O Ministério Público da Paraíba recomendou aos prefeitos, secretários de Administração e presidentes das Comissões Permanentes de Licitação dos Municípios de Santa Rita e Cruz do Espírito Santo que priorizem, nas aquisições públicas, produtos reciclados e recicláveis; bem como bens, serviços e obras que atendam a critérios de sustentabilidade ambiental previstos na Lei nº 12.305/2010 e da Lei nº 14.133/2021. A recomendação foi expedida pela 6ª promotora de Justiça de Santa Rita, Miriam Pereira Vasconcelos.

Para isso, os municípios deverão promover, no prazo máximo de 60 dias, a adequação dos procedimentos licitatórios e de contratação direta às diretrizes da Lei nº 14.133/2021, com a efetiva incorporação de critérios de sustentabilidade ambiental. Foi estabelecido prazo de 20 dias para que seja informado o acatamento da recomendação.

Na recomendação, é destacado que a Política Nacional de Resíduos Sólidos estabelece como objetivo a prioridade, nas aquisições e contratações governamentais, para produtos reciclados e recicláveis, bem como para bens, serviços e obras que considerem critérios compatíveis com padrões de consumo social e ambientalmente sustentáveis.

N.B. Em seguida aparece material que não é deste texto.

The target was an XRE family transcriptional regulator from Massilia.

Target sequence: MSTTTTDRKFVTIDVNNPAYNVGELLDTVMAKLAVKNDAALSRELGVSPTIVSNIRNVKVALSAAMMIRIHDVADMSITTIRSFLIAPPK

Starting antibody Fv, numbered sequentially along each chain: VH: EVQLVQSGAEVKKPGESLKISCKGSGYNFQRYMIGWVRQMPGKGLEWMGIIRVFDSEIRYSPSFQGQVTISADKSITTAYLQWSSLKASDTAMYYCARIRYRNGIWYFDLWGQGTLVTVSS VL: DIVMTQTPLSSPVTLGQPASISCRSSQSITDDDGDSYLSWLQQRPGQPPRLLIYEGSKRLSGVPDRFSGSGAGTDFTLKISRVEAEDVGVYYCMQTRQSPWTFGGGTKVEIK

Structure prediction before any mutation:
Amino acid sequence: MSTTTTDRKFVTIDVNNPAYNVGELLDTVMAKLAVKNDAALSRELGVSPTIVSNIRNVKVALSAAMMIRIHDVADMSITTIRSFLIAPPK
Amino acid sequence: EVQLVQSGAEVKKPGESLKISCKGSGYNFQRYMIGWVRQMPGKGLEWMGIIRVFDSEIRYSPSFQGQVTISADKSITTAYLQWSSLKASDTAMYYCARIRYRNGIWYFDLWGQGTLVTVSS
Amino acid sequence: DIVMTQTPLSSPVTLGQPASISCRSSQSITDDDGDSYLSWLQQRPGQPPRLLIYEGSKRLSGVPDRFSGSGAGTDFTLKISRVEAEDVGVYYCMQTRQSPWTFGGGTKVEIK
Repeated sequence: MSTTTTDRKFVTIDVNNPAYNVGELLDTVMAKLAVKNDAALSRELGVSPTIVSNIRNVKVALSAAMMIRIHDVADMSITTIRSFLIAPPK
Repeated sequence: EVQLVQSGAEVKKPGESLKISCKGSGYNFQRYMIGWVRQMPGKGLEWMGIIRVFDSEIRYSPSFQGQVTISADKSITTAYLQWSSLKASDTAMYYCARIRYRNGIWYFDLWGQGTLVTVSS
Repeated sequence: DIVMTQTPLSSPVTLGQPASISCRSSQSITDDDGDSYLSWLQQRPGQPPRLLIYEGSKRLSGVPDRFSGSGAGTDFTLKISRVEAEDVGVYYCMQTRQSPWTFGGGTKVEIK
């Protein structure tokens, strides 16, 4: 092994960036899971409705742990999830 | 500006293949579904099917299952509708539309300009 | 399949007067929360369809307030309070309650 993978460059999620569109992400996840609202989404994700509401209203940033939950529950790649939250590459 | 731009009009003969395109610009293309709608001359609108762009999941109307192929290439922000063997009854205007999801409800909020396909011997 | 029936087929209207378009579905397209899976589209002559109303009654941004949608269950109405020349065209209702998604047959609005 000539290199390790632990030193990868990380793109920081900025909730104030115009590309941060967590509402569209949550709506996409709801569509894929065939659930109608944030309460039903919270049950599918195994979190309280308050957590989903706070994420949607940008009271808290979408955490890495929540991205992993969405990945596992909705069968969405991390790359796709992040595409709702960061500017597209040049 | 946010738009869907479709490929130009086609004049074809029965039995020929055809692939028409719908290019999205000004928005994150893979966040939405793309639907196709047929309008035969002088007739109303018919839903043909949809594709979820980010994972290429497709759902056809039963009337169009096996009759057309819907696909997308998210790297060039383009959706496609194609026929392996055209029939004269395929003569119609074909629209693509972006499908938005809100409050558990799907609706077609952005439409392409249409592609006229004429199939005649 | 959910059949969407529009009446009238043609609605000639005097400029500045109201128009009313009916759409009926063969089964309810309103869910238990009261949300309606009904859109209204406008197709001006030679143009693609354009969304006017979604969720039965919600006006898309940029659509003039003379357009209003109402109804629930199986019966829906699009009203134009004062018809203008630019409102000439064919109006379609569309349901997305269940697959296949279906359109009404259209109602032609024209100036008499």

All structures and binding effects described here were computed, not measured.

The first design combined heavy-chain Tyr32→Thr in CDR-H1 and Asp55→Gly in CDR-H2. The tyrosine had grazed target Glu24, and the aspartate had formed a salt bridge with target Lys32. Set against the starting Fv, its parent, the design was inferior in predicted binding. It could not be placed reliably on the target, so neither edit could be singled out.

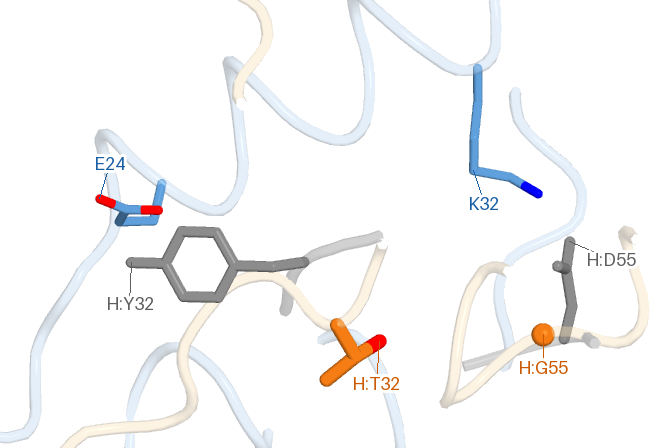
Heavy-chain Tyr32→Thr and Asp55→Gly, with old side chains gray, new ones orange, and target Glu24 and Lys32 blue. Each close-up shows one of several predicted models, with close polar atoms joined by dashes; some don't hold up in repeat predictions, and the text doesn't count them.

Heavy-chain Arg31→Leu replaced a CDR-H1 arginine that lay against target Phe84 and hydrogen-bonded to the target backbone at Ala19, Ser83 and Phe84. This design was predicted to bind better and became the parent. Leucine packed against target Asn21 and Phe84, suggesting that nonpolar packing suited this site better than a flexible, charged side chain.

Além disso, a Nova Lei de Licitações e Contratos Administrativos incluiu o desenvolvimento nacional sustentável como princípio das contratações públicas; prevê a consideração de impactos ambientais no planejamento das contratações; e permite a exigência de requisitos de sustentabilidade nas especificações do objeto de contratação.

“A adoção de critérios de sustentabilidade nas contratações públicas contribui para a redução de impactos ambientais, a racionalização do uso de recursos naturais, o fortalecimento da economia circular e a inclusão socioeconômica de cooperativas de catadores de materiais recicláveis”, destaca a promotora.

Outras medidas recomendadas

Os municípios devem ainda elaborar e regulamentar, no prazo de 60 dias, normativo interno (decreto, instrução normativa ou equivalente,) disciplinando a política municipal de compras públicas sustentáveis, em consonância com a Política Nacional de Resíduos Sólidos e a Lei nº 14.133/2021. Além disso, devem promover a capacitação dos agentes públicos envolvidos no planejamento e condução das contratações, especialmente quanto à aplicação prática dos dispositivos da Lei nº 14.133/2021 relacionados à sustentabilidade.

Ainda foi recomendado que os municípios incluam, nos estudos técnicos preliminares termos de referência, a análise de impactos ambientais, a avaliação do ciclo de vida do objeto, e justificativa quanto à adoção de soluções mais sustentáveis.

Também devem prever, nos editais e contratos administrativos, sempre que tecnicamente viável, exigência de certificações ambientais ou comprovação de boas práticas sustentáveis, critérios de julgamento que considerem menor impacto ambiental, e obrigações contratuais relacionadas à logística reversa e destinação adequada de resíduos.